- Opening Delimiter -

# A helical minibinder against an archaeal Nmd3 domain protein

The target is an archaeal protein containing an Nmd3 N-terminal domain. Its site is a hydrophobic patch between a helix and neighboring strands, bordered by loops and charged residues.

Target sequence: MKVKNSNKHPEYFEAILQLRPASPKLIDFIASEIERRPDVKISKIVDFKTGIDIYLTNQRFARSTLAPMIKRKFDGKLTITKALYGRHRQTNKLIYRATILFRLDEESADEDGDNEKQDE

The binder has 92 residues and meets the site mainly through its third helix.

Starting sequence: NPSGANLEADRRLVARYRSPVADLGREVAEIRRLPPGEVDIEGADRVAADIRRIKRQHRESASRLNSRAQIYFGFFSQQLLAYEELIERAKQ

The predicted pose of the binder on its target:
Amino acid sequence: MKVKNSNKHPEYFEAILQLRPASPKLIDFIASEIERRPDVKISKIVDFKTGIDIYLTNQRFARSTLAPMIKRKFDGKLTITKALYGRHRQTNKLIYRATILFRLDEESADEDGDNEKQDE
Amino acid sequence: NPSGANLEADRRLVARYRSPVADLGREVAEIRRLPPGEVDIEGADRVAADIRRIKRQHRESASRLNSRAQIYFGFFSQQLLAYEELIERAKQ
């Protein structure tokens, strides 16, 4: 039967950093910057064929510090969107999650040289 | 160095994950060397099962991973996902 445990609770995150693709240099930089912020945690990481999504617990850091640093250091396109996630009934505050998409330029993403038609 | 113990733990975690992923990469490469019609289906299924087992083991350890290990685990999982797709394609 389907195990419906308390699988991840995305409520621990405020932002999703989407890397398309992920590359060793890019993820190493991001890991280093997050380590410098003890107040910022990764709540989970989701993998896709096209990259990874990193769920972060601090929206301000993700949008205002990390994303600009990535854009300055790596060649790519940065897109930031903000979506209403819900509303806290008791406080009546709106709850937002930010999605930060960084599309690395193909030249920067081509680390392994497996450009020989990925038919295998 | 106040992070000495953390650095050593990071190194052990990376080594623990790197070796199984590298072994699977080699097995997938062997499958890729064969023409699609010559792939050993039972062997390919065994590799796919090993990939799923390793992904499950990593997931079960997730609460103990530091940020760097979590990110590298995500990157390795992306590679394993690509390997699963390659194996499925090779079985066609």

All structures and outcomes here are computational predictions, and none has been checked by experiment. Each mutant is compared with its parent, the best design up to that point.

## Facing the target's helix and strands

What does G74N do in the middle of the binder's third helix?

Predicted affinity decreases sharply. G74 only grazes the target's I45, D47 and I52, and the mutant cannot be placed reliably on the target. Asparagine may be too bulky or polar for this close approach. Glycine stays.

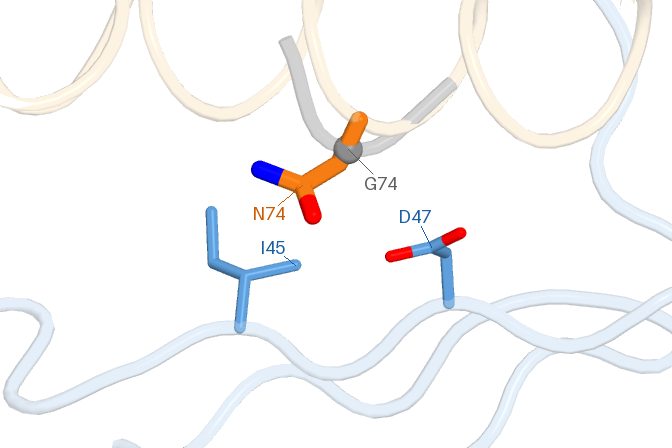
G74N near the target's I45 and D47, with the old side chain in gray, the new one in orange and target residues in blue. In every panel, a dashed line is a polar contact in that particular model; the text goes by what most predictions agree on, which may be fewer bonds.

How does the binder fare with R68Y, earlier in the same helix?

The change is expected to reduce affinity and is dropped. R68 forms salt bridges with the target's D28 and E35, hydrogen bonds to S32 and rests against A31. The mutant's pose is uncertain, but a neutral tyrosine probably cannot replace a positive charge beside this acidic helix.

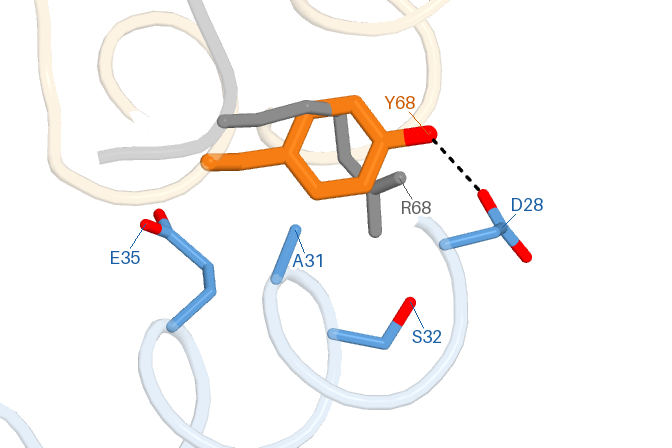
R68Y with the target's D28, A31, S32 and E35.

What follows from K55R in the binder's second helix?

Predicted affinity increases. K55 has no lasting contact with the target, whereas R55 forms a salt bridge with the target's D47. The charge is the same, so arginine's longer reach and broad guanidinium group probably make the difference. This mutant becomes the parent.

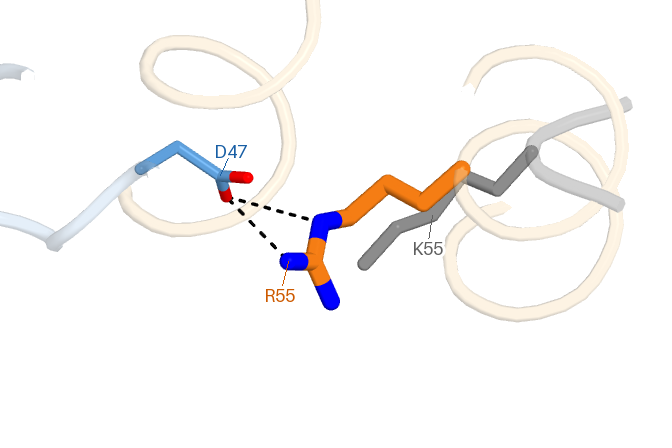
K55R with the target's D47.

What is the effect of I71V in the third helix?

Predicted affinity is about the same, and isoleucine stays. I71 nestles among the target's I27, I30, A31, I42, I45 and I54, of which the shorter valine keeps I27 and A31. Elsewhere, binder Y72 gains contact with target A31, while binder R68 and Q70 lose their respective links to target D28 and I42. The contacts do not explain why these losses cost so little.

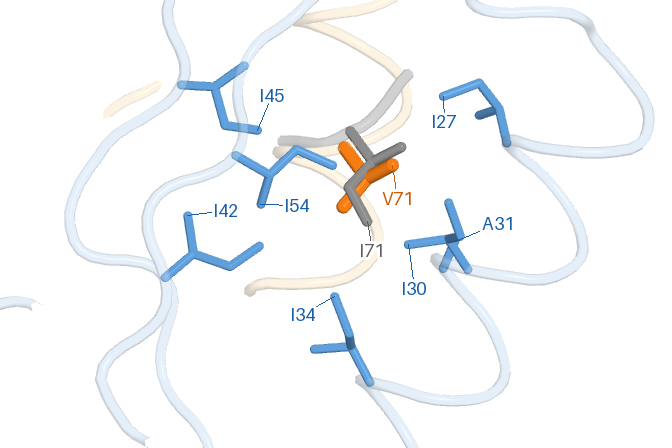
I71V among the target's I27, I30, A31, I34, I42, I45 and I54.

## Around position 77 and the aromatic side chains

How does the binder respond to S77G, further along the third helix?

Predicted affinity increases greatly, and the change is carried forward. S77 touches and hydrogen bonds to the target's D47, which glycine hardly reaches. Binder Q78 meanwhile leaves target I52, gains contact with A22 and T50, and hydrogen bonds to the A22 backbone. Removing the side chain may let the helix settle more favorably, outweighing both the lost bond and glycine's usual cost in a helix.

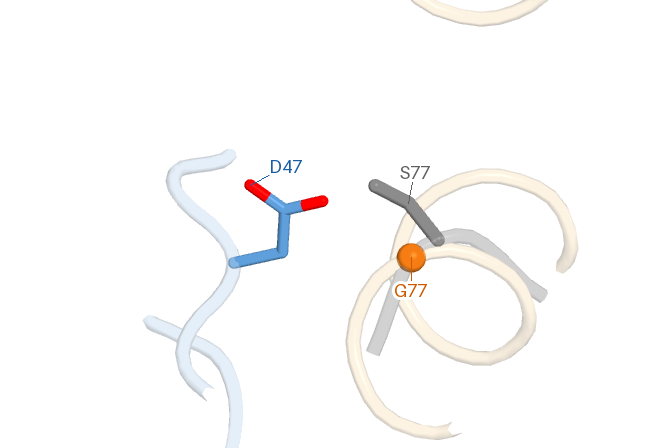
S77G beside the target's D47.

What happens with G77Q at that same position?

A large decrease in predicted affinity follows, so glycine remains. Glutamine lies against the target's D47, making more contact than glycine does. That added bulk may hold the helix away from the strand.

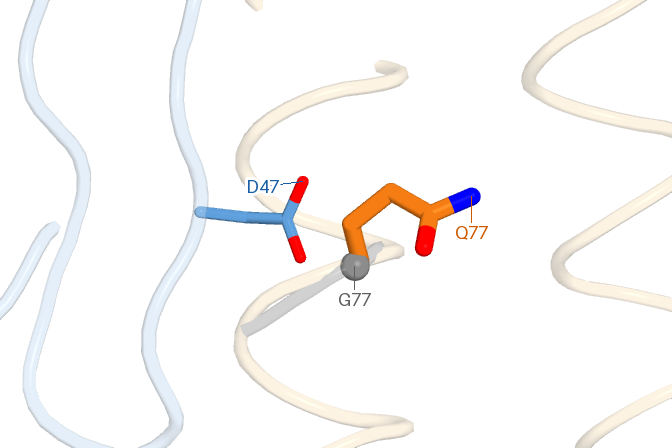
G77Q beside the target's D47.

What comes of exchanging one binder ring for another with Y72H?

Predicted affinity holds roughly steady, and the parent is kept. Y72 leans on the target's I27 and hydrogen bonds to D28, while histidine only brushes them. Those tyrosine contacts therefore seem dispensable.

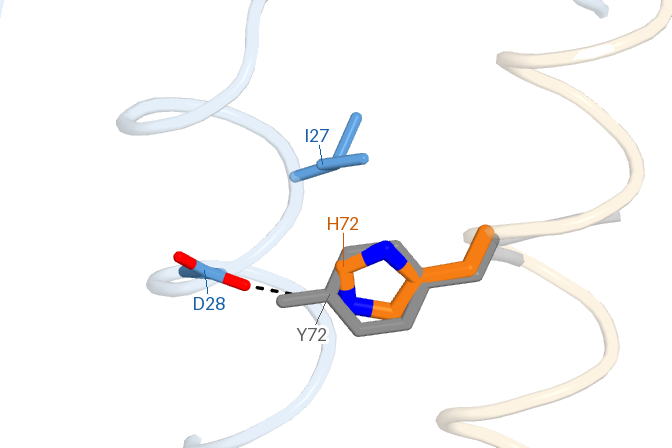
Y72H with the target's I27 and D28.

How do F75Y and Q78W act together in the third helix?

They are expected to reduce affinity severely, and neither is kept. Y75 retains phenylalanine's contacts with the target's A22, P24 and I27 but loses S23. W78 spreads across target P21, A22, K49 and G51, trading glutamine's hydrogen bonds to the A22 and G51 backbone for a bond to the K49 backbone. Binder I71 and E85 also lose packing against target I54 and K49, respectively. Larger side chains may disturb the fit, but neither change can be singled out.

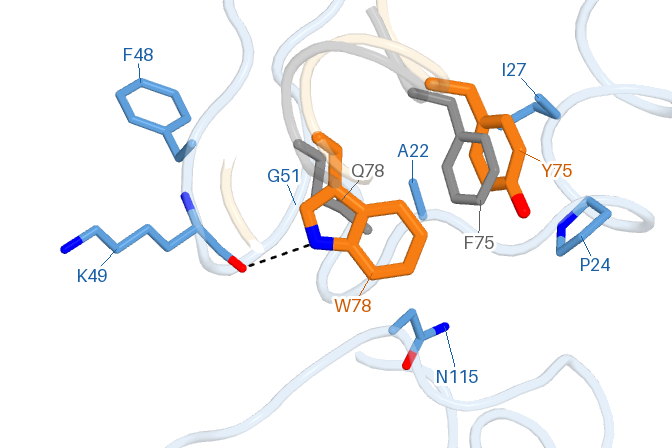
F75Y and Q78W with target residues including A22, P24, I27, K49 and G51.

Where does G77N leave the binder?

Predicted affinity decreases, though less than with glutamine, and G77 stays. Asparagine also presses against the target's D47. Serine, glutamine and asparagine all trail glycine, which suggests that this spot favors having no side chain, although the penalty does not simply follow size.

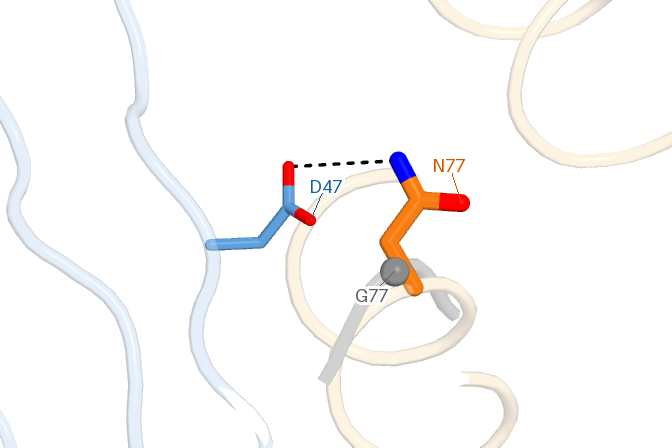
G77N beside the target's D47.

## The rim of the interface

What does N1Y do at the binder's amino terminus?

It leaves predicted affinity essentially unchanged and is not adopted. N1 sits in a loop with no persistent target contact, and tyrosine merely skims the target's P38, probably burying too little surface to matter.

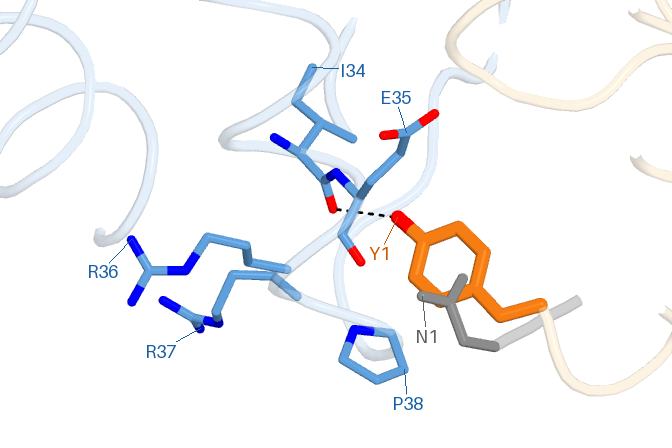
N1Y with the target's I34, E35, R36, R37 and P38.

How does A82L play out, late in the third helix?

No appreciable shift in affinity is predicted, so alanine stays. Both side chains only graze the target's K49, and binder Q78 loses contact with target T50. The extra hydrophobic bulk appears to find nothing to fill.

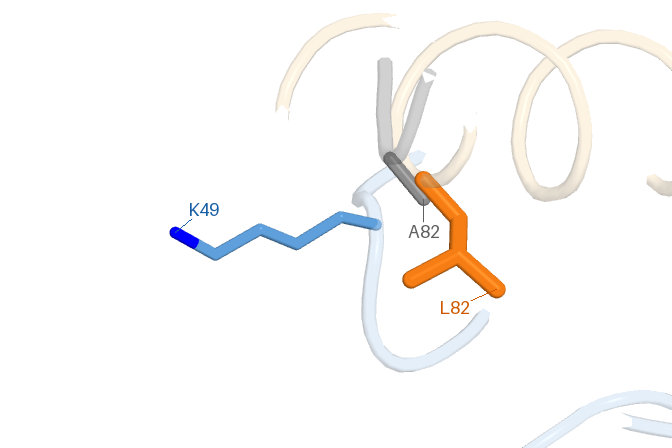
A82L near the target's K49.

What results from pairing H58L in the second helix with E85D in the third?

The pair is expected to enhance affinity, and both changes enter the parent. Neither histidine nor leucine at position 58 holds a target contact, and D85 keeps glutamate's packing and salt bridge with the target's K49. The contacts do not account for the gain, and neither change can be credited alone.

- Closing Delimiter -

PROBLEM: Transcribe the records above exactly, from the opening line down to and including the line with "The target is".

THE COMPLETED TASK:
# A helical minibinder against an archaeal Nmd3 domain protein

The target is an archaeal protein containing an Nmd3 N-terminal domain. Its site is a hydrophobic patch between a helix and neighboring strands, bordered by loops and charged residues.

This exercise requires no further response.